Nevertheless, the reimposition of U.S. sanctions is having a clear impact on Iran’s oil production and exports. It may not have cut them off completely, as intended, but it has dramatically reduced them. According to OPEC, production has fallen steadily over 2019; as of May it was already down 34 percent compared to 2018. The same is true for exports, which dropped to 500,000 bpd or lower in May, according to industry sources. They have more than halved since the beginning of the year and decreased three-fold compared to 2018.

Compared to the previous U.S. sanctions in 2011-12, the new ones are more severe and have already put considerable economic pressure on Iran, pushing it closer to Moscow in a way that might make Tehran more willing to negotiate with Russia on certain regional issues, like Syria.

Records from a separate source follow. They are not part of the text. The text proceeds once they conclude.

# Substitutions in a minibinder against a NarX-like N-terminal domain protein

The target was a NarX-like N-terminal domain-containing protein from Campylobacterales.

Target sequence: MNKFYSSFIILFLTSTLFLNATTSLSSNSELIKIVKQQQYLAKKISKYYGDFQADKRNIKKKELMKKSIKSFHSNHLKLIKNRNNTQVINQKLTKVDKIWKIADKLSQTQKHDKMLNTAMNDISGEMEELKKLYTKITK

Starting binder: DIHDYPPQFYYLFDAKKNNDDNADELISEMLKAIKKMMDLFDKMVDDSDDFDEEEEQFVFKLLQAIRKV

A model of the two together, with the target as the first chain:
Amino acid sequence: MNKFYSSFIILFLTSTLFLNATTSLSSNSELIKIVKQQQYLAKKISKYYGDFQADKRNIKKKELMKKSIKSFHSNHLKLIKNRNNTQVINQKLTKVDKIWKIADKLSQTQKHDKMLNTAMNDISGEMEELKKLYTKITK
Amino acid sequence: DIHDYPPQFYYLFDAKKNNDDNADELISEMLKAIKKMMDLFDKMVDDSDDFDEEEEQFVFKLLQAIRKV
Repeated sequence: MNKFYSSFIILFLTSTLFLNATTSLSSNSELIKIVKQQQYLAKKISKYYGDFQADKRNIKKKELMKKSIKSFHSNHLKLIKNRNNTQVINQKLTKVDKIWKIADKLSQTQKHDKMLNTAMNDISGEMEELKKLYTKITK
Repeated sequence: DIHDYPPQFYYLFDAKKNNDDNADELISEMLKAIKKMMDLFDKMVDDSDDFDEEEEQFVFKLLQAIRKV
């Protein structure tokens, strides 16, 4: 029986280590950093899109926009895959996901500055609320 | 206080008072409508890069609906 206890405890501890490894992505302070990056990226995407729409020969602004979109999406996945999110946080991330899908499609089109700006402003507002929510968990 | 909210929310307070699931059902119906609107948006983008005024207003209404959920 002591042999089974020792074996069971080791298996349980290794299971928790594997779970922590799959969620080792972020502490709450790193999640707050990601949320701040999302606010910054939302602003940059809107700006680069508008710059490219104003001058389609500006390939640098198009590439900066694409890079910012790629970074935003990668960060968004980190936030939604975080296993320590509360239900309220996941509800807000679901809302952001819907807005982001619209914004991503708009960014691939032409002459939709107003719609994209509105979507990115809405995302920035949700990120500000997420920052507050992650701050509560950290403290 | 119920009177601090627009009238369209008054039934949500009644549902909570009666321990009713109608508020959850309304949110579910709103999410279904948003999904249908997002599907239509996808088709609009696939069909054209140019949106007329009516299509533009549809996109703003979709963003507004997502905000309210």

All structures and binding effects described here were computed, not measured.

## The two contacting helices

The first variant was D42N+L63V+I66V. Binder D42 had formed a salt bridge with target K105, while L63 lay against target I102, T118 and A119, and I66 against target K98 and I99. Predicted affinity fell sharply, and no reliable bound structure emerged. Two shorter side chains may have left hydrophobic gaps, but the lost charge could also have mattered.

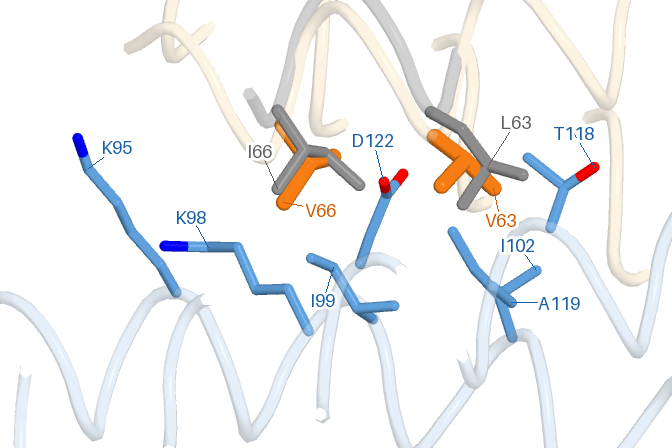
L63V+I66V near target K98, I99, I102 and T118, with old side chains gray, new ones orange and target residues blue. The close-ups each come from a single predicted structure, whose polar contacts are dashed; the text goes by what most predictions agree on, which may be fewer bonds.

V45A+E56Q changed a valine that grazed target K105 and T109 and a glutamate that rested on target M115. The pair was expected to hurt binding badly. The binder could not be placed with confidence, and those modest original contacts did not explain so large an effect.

Although Russia may well gain from the U.S. sanctions on Iran, it will be a marginal benefit rather than a direct profit. There are upsides though. Moscow has already agreed on a 100,000-bpd crude-for-services swap, which preserves one relatively safe market outlet for Tehran and allows it to continue receiving essential goods. Moscow and Iran have entertained this idea since 2014 but only launched it in 2017. Today, this mechanism is functional, both sides benefit, and the parties are discussing ways to expand it.

Iran finds itself in a paradoxical new reality in which it faces greater economic pressure than ever before, but also enjoys more political support. Even America’s European allies and partners in the Middle East and Asia are unhappy with Washington’s policy and opposed to it. Whether this political support can generate any meaningful economic relief remains to be seen though.

At present, Iran has few good options to manage the sanctions, although there are some tools and mechanisms – such as utilizing the grey market and selling oil at lower prices, among others – that have helped it to ease pressure in the past that might be adapted to this new reality. Nevertheless, Washington’s goal of pushing Iran’s energy exports down to “zero” and the fear among its partners of U.S. secondary sanctions have significantly reduced its room for maneuver.

As for the Russia-Iran dynamic, it seems that the U.S. approach to Tehran is only pushing it closer to Moscow, which in turn is looking for ways to ease the pressure on its partner. For now though, it is not yet clear whether Russia will be able to do much to help Iran cope with the sanctions.  

 

Alexey Khlebnikov is an expert on the Middle East at the Russian International Affairs Council. He previously as a consultant to various think tanks and institutions in the US, Middle East, and Russia. The views expressed in this article are his own.